Write out, as an exact transcription, the line that has "LC D33->F near" and each line after it through the end of the data below.
-- -- --
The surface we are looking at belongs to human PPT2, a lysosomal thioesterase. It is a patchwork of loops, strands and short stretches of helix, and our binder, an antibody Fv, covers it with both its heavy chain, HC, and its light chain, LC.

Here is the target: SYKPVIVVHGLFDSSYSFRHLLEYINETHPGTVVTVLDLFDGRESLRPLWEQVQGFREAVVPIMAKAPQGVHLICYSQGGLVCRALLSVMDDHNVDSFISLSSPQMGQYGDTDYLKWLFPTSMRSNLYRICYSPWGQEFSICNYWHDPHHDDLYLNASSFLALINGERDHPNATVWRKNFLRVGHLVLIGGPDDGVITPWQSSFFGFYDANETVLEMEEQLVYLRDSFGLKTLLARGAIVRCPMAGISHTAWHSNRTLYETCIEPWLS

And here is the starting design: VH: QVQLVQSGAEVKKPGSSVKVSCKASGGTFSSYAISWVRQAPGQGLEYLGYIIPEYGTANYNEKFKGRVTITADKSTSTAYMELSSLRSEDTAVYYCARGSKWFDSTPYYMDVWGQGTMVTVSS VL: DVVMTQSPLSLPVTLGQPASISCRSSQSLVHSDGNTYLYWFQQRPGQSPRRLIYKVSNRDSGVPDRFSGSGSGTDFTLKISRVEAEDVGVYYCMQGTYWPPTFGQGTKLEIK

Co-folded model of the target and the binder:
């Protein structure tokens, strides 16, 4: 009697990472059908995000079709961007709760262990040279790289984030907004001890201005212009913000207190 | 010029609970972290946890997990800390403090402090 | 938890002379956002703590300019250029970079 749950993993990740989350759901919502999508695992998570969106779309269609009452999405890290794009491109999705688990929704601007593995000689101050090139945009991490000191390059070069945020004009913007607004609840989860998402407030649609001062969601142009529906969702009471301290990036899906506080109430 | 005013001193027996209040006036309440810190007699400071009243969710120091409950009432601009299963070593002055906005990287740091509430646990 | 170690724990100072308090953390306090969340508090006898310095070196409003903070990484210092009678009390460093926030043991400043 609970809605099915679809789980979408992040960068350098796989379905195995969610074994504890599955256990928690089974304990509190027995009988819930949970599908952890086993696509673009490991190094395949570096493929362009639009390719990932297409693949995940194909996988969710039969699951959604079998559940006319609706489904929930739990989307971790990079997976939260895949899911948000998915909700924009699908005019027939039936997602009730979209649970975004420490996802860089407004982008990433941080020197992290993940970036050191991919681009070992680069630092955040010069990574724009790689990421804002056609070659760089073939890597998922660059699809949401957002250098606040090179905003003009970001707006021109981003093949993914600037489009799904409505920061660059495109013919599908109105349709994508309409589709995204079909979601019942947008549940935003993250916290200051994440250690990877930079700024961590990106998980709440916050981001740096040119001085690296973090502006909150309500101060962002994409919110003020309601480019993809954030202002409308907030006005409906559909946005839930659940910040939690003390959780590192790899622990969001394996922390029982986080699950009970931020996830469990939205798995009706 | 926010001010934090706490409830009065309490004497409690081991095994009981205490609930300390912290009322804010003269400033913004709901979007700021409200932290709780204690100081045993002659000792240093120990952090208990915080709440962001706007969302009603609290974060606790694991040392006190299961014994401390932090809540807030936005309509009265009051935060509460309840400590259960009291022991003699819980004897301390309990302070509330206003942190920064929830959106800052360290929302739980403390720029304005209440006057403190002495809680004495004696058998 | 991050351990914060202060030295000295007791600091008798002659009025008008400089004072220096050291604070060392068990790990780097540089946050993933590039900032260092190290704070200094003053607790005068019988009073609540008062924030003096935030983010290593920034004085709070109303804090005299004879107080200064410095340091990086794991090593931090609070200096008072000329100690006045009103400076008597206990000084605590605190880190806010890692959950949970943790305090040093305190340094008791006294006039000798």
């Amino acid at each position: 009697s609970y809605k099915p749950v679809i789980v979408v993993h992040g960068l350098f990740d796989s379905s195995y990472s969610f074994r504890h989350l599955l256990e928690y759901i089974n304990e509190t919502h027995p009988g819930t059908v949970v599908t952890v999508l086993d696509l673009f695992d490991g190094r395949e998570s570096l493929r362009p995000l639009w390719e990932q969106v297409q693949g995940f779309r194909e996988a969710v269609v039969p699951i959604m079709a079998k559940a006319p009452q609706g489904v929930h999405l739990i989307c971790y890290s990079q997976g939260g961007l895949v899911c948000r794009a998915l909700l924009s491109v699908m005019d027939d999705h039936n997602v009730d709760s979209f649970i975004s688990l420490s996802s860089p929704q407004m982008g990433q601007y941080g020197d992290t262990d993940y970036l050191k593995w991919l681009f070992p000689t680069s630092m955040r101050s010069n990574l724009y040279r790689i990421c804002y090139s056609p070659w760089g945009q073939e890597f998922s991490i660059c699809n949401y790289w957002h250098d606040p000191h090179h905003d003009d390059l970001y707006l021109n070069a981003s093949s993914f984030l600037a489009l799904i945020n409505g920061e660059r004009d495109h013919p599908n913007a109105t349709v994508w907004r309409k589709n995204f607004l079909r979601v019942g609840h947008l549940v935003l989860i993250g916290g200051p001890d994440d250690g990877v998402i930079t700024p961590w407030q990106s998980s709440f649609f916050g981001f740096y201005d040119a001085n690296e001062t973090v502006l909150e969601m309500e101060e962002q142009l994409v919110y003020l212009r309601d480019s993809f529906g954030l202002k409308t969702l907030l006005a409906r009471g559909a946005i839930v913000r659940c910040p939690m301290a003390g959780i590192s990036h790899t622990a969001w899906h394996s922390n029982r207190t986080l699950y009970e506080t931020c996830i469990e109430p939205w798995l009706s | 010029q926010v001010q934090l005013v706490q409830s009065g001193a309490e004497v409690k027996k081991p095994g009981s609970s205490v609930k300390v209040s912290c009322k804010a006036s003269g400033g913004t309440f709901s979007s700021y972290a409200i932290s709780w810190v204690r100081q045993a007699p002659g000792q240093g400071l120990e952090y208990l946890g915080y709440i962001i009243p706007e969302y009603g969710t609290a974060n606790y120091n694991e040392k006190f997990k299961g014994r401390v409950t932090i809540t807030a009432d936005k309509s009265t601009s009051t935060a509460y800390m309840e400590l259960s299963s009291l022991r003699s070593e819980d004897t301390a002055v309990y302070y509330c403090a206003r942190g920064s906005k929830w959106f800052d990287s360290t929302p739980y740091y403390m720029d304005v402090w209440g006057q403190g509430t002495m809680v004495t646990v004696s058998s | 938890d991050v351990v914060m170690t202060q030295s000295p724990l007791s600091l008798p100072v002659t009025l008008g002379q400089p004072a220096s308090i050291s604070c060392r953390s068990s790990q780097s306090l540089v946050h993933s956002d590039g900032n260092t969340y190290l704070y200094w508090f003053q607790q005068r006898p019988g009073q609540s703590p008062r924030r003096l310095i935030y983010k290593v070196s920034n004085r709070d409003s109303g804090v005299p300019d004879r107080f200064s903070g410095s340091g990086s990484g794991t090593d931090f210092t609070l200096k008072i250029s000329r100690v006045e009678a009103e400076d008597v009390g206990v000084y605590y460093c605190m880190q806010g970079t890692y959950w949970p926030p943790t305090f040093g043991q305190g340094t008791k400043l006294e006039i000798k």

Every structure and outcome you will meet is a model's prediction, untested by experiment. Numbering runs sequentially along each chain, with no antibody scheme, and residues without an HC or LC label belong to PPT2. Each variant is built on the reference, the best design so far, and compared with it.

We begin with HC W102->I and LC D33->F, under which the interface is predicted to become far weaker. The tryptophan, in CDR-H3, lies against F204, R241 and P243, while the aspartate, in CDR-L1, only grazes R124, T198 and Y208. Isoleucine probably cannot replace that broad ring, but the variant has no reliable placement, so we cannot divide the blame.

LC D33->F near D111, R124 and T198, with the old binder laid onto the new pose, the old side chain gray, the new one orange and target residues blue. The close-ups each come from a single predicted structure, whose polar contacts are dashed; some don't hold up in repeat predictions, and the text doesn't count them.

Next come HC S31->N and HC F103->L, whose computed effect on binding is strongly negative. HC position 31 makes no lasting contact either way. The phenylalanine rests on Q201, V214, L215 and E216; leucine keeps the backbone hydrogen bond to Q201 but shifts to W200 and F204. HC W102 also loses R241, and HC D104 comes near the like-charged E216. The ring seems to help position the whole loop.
-- -- --
TASK SOLUTION:
LC D33->F near D111, R124 and T198, with the old binder laid onto the new pose, the old side chain gray, the new one orange and target residues blue. The close-ups each come from a single predicted structure, whose polar contacts are dashed; some don't hold up in repeat predictions, and the text doesn't count them.

Next come HC S31->N and HC F103->L, whose computed effect on binding is strongly negative. HC position 31 makes no lasting contact either way. The phenylalanine rests on Q201, V214, L215 and E216; leucine keeps the backbone hydrogen bond to Q201 but shifts to W200 and F204. HC W102 also loses R241, and HC D104 comes near the like-charged E216. The ring seems to help position the whole loop.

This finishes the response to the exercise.